For starters, see the link ( to a list of the "Crowdfunding Portals: Investment-Based" which are up online today … U.S. and worldwide. It is not complete but eye opening, nevertheless; as of the last update September 27th, there are 88 listings. There is another list I am told, which totals over 500 listings.

Second, a knowledgeable observer and I were discussing the impact of this incoming tide and I remarked that the elite investors, in their own minds, would likely find sourcing deal flow online as "undignified." He laughed and responded that 10 or so years ago, the maxim was that looking for spouses through online dating services was undignified.
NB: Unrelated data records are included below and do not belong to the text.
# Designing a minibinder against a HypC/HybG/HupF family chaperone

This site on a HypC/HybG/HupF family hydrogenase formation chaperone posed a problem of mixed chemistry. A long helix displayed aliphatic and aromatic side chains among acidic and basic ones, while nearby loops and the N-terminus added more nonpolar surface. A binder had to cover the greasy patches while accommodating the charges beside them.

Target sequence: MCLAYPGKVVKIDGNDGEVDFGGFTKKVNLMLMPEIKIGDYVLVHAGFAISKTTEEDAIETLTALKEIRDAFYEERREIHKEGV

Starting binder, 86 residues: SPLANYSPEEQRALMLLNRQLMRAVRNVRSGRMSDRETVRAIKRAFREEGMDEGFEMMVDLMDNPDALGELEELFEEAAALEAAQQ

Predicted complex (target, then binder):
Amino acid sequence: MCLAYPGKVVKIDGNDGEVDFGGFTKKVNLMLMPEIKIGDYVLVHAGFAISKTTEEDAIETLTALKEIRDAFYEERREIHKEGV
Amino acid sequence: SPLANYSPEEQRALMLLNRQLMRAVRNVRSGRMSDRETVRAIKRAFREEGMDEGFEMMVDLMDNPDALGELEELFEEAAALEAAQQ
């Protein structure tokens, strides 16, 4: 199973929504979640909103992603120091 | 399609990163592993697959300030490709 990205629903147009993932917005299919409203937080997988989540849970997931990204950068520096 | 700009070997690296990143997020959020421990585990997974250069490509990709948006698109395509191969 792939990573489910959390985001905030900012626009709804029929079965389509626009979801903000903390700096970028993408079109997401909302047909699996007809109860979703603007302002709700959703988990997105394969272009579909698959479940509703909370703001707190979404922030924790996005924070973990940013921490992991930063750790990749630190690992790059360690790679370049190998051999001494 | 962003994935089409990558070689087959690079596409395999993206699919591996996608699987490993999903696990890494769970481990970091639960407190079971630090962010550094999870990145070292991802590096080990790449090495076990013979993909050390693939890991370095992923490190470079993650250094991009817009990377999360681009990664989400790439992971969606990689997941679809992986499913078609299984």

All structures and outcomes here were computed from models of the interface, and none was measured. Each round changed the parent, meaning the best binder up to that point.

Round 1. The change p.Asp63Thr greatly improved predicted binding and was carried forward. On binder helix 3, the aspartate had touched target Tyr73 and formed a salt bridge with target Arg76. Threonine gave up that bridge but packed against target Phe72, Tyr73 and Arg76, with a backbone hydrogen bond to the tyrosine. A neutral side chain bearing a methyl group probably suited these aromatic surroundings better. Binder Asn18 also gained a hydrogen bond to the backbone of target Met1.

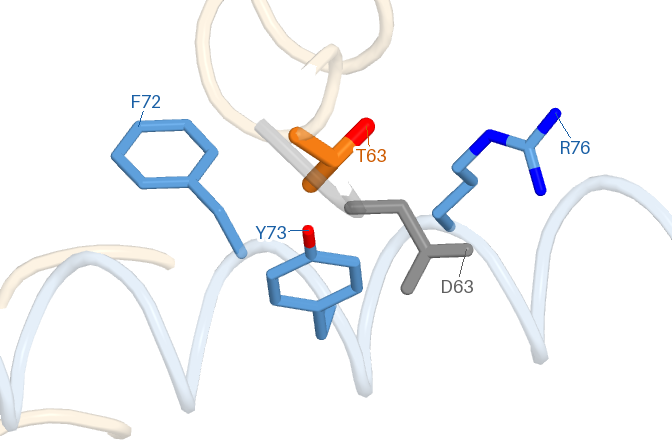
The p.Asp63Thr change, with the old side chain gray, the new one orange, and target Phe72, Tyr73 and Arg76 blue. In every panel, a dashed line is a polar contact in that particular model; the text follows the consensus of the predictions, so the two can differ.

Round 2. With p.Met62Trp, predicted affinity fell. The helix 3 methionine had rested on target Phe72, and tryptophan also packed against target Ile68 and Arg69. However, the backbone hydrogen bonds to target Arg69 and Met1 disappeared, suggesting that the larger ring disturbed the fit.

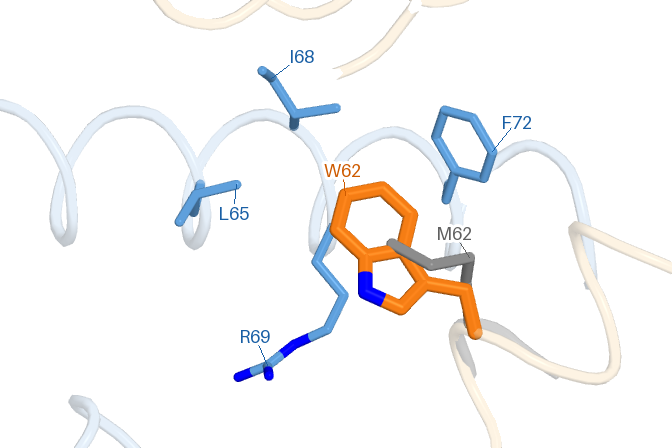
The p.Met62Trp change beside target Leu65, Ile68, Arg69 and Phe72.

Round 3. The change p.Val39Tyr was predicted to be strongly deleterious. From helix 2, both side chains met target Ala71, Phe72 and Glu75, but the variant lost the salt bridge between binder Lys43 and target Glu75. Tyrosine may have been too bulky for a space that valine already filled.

Now, he claims, everyone over 30 uses these platforms.

That said, as per an earlier piece by yours truly on 506 Platforms I think the prime (my word) Platforms may be the critical element of what (in yet another article, I have described as the Conveyor Belt … platforms organized to match like to like on the buy and sell side, selective both in the companies presented and the quality (smart and/or rich) of the investors invited to review the pitch. Knowledgeable investors, of course, like proprietary deal flow; participation in auctions often entails the "winner's curse" … you win and, therefore, overpay. But, as issuers and placement agents become accustomed to online presentations, why would not the good deals go there? Deals well over $2 million, you ask? We will see.

[1] See Bartlett, "If General Solicitation Compromises the Private Placement Use of §4(2); When "Cooling Off" is Not The Answer," The Journal of Private Equity, Summer 2006.

[2] There is a hint, generally ignored, in a footnote (88) to an SEC Alert, "SEC Interpretation: Use of Electronic Media," that the Lamp No Action Letters need to be construed narrowly, perhaps implying that participation in the process by firms subject to SEC jurisdiction … e.g., broker dealers or investment advisers albeit at that time exempt advisers … is a necessary element. Not the universal practice, however.

[3], Bartlett, "From the Embryo to the IPO, Courtesy of the Conveyor Belt (Plus a Tax-Efficient Alternative to the Carried Interest), Vol. 15, No. 7 The Journal of Private Equity, Winter 2011; and, "The JOBS Act - Title II: Online Solicitation of Accredited Investors The Platform as a Dating Service."